Автор книги: Сергей Хрущев


Жанр: Биографии и Мемуары, Публицистика


Возрастные ограничения: +16

сообщить о неприемлемом содержимом

Текущая страница: 45 (всего у книги 144 страниц)

Шрифт:
- 100% +

Что же произошло? Оказывается, перед самым отъездом с работы к отцу пришли «специалисты» по сельскому хозяйству. Они принесли очередной ворох жалоб на «идеалистов», не дающих жить и работать «настоящим» ученым, а особенно Трофиму Денисовичу. Не забыли упомянуть нас: мол, подпевают им Рада с Сергеем, не со зла, конечно, по недомыслию… Переутомленный отец их молча выслушал и расстроенный уехал домой. Весь вечер все это в нем копилось, кипело и в результате выплеснулось на нас. Утром о вечернем инциденте не вспоминали. Отец, видимо, стыдился своей несдержанности, но цели своей Трофим Денисович достиг. Надолго были перекрыты любые наши попытки втянуть отца в разговор о генетике, а после октября 1964 года, отставки отца, спор потерял практический смысл.

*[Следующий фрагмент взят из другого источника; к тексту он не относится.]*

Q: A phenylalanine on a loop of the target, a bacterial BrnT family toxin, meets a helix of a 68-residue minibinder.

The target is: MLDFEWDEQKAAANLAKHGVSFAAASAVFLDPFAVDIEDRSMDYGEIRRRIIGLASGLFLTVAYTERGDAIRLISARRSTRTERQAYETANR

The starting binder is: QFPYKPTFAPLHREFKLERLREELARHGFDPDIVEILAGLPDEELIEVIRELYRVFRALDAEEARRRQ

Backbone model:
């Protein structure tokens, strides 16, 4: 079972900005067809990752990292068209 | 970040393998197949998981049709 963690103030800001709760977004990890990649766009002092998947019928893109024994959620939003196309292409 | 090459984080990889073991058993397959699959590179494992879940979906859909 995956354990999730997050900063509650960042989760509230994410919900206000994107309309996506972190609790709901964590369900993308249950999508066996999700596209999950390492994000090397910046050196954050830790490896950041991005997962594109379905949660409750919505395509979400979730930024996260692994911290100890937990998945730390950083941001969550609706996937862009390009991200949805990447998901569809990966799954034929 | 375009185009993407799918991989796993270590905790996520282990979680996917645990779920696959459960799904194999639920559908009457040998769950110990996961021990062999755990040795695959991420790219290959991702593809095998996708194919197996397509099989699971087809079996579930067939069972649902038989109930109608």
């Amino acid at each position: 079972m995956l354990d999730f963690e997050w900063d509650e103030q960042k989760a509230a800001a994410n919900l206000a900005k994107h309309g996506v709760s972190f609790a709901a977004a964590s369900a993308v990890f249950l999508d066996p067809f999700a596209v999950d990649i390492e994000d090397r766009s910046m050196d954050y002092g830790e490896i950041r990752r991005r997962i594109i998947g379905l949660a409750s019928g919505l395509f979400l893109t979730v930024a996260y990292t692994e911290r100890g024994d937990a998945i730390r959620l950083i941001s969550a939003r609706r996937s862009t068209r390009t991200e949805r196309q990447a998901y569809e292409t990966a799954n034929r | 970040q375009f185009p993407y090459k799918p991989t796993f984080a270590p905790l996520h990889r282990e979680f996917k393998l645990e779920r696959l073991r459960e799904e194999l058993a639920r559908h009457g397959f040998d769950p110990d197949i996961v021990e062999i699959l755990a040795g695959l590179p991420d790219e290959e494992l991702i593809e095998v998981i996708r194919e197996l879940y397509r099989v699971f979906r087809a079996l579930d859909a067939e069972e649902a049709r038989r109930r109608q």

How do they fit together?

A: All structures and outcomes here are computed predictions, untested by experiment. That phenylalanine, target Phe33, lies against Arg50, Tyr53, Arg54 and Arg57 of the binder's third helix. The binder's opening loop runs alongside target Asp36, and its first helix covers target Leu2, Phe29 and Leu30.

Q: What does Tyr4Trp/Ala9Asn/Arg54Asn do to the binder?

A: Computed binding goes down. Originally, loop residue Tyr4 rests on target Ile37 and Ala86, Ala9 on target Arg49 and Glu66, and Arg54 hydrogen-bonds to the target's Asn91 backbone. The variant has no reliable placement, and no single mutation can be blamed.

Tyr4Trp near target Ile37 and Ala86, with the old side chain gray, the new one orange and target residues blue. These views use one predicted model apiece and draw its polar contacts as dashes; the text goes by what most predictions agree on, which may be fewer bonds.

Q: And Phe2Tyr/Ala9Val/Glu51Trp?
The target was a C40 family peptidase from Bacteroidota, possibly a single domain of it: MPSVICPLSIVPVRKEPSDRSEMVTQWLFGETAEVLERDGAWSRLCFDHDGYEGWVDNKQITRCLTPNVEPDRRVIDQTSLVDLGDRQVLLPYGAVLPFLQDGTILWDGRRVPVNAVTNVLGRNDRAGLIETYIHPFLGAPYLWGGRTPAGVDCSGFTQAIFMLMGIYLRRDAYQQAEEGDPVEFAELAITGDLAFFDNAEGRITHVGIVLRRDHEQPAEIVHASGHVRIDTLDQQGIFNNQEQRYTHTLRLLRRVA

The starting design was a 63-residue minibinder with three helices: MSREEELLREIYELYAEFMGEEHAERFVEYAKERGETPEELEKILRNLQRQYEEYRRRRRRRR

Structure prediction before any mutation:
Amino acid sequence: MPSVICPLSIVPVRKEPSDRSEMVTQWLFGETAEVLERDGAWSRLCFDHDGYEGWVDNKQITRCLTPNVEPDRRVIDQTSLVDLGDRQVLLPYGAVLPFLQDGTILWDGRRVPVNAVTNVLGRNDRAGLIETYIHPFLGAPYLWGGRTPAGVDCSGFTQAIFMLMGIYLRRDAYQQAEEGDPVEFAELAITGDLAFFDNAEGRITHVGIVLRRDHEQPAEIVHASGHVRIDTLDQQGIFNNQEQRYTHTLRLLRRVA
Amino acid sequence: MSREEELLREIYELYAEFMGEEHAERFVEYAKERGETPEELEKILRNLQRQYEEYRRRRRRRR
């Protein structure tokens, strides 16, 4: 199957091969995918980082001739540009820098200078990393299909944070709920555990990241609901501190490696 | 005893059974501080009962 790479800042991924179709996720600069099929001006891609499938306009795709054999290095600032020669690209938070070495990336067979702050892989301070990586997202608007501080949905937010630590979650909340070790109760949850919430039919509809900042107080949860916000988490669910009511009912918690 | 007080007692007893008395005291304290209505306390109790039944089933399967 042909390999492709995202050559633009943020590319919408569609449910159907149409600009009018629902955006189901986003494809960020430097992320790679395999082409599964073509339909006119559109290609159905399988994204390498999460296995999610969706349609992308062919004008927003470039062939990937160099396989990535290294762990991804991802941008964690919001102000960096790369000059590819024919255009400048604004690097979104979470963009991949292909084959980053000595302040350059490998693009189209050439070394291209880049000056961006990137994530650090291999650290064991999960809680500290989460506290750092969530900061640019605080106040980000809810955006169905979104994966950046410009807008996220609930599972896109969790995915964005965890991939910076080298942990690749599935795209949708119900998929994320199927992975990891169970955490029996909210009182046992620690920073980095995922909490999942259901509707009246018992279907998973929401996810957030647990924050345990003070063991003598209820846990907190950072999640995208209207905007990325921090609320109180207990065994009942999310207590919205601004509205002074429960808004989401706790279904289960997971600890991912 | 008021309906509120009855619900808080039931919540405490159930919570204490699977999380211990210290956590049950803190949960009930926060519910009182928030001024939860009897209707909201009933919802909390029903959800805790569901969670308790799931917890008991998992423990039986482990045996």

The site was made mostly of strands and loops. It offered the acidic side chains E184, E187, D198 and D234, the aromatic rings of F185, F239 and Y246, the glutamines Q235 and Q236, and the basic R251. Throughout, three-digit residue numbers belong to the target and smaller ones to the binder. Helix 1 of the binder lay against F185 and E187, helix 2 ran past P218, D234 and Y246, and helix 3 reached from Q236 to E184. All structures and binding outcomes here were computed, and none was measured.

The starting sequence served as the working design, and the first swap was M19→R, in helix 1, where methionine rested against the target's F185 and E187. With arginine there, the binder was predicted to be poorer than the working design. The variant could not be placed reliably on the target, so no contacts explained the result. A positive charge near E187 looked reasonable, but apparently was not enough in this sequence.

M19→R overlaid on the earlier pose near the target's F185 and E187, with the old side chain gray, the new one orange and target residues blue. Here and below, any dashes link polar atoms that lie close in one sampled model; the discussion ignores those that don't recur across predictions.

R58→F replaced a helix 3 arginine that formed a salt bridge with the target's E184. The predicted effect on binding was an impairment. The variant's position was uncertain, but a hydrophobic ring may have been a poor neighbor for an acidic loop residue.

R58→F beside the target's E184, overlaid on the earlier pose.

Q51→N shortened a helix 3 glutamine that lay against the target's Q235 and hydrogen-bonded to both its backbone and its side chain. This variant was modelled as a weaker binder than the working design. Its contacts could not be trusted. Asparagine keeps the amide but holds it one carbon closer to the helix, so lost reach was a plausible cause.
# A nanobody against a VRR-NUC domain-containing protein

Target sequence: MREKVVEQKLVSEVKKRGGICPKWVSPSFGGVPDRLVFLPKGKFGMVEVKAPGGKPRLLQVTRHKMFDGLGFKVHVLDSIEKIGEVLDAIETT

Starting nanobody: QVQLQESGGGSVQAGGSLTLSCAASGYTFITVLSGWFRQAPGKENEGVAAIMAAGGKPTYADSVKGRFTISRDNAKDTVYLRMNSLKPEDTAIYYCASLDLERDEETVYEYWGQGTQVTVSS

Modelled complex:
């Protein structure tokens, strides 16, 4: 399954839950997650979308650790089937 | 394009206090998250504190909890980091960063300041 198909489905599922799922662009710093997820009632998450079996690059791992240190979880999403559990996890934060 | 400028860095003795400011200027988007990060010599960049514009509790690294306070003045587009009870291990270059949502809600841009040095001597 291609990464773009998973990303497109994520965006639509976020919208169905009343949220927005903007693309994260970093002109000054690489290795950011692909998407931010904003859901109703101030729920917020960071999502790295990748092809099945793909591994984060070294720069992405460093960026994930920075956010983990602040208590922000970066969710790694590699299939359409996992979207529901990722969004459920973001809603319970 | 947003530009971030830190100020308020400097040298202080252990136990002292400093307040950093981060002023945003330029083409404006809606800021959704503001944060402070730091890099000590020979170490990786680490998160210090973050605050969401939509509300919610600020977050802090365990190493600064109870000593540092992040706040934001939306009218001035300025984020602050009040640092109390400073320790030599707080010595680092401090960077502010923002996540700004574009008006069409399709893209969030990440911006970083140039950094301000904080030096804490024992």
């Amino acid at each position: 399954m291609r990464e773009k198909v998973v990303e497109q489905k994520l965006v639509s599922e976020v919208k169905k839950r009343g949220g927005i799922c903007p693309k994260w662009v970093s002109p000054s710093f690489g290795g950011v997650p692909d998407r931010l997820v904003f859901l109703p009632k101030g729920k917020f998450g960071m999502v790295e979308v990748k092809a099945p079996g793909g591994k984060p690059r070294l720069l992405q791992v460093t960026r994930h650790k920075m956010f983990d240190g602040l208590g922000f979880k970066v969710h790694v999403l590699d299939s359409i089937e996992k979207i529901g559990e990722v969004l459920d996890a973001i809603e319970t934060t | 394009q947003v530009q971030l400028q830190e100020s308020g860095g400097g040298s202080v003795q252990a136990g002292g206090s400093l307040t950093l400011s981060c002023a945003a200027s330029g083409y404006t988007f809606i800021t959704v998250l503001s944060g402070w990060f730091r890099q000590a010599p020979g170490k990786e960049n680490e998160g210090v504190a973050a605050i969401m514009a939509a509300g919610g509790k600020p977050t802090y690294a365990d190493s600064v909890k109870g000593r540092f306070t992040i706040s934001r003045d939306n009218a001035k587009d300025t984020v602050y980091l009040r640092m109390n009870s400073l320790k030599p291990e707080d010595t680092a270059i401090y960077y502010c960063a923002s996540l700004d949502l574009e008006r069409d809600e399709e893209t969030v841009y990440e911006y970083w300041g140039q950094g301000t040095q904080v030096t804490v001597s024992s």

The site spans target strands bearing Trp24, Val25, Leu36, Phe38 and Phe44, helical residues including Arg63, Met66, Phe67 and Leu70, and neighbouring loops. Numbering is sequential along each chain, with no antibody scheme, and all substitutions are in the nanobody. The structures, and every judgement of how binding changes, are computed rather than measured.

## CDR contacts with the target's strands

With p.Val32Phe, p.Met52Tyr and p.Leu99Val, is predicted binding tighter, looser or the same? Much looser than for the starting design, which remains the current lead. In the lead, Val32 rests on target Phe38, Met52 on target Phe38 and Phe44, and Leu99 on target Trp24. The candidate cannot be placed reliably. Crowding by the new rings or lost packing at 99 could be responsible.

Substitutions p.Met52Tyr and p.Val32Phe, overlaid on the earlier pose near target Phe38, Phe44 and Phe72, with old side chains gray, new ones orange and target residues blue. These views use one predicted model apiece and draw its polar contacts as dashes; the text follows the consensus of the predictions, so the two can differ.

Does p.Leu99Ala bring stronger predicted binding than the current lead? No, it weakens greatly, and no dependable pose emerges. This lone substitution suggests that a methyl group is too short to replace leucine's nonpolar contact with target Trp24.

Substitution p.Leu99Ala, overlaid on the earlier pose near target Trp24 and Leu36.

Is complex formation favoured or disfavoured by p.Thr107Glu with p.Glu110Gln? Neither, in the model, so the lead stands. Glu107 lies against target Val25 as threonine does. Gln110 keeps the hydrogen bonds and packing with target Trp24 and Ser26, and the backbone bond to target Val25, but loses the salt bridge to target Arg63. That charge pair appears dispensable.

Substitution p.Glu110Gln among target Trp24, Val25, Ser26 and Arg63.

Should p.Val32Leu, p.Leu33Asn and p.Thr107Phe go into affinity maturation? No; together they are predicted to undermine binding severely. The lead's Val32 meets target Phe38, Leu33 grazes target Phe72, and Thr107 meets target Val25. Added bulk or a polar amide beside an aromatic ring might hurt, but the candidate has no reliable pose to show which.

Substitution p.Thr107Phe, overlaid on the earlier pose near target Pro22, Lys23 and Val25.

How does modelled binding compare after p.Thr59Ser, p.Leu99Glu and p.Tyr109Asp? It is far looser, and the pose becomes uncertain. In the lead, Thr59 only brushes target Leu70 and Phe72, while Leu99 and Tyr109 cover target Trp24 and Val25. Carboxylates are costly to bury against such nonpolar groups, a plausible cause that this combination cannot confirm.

В период отставки я не заговаривал с отцом о Лысенко, не желал доставлять ему лишние неприятности. Иногда гости задавали ему этот неудобный вопрос, и он, правда без особого запала, не ругая уже «вейсманистов-морганистов», защищал Лысенко как практика, много сделавшего для нашего сельского хозяйства.

История с Лысенко – очень неприятный эпизод в жизни и деятельности отца, ошибка на фоне множества достижений и побед. Все мы не без греха. К сожалению, по истечении десятилетий победы потускнели, достижения позабылись, а о Лысенко помнят все. Очень мне это обидно, но ничего не поделаешь.

День за днем

1956 год нес все новые и новые перемены: отменялись старые Постановления, возвращались из небытия, казалось бы, навсегда забытые имена, принимались еще немыслимые вчера решения. За два года, прошедшие с момента отстранения Берии от власти и его ареста, новый Председатель КГБ генерал Серов ощутимо перешерстил свое ведомство, более шестнадцати тысяч человек из «органов» уволили, на их место пришли новые, не отягощенные грузом прошлого люди.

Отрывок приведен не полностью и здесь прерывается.